_What this task involves_
Begin at the line below that has "Ile55 to Val, with" and stop after the line that has "## Step 4: Position 57". Please restate only those lines, word for word.

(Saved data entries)
# # #

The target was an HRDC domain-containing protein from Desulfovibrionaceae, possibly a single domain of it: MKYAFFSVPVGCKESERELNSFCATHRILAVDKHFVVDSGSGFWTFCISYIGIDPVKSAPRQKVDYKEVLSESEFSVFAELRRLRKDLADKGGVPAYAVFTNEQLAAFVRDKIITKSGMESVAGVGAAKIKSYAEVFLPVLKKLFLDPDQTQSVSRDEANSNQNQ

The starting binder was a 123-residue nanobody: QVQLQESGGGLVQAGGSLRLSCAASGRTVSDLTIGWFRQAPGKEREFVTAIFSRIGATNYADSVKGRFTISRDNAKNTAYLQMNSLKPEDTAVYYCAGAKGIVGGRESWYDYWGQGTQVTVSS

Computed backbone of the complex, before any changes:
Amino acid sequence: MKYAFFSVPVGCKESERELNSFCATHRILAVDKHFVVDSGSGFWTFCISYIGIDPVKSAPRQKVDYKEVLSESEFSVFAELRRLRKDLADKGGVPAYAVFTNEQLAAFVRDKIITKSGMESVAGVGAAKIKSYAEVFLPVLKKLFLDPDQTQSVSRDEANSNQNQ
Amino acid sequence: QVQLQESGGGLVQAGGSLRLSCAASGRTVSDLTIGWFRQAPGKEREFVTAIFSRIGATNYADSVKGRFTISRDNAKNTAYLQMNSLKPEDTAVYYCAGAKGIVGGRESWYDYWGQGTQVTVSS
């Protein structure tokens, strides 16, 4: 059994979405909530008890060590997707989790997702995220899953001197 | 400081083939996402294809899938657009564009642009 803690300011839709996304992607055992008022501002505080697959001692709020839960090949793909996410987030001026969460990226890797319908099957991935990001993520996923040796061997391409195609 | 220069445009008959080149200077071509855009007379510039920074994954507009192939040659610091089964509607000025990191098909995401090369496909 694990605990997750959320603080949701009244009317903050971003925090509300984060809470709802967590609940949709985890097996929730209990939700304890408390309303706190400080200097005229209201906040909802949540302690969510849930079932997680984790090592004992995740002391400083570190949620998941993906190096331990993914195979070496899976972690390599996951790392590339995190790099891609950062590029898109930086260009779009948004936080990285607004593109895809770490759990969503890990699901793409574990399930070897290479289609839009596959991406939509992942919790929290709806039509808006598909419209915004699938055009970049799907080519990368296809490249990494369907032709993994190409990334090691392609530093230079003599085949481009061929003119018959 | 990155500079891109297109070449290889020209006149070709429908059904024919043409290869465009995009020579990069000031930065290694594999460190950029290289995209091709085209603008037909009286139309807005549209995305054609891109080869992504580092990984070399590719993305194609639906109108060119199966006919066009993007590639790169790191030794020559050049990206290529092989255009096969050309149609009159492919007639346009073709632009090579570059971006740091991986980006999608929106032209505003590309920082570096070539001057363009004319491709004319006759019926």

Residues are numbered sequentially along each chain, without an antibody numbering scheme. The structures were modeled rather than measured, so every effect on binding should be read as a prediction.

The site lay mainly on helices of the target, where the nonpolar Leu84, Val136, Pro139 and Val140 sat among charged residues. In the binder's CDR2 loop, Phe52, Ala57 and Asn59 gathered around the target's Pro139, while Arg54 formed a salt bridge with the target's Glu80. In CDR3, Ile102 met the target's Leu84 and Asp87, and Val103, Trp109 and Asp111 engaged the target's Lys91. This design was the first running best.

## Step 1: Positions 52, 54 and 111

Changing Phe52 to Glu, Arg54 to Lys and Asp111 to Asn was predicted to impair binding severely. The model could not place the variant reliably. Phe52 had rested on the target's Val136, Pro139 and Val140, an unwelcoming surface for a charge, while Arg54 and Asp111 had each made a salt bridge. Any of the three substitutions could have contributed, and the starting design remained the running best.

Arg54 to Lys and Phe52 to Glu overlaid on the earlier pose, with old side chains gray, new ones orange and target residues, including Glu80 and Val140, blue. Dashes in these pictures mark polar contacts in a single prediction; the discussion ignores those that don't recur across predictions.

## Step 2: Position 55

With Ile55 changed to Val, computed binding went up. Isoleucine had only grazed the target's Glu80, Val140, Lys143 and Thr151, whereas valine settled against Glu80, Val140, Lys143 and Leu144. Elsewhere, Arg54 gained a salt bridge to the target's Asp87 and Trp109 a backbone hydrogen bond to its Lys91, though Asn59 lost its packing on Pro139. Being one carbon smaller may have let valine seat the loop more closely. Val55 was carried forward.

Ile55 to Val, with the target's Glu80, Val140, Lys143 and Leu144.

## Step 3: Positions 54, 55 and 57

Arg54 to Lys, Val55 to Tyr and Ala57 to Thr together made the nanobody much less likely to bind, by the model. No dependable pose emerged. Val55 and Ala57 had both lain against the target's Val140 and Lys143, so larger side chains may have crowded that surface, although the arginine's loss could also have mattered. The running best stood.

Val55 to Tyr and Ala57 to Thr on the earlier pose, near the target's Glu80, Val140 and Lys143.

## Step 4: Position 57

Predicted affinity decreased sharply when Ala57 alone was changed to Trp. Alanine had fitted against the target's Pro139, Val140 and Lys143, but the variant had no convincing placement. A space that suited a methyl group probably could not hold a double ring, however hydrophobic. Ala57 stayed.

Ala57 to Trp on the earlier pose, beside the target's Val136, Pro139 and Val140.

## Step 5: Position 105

# # #

_Answer box_
Ile55 to Val, with the target's Glu80, Val140, Lys143 and Leu144.

## Step 3: Positions 54, 55 and 57

Arg54 to Lys, Val55 to Tyr and Ala57 to Thr together made the nanobody much less likely to bind, by the model. No dependable pose emerged. Val55 and Ala57 had both lain against the target's Val140 and Lys143, so larger side chains may have crowded that surface, although the arginine's loss could also have mattered. The running best stood.

Val55 to Tyr and Ala57 to Thr on the earlier pose, near the target's Glu80, Val140 and Lys143.

## Step 4: Position 57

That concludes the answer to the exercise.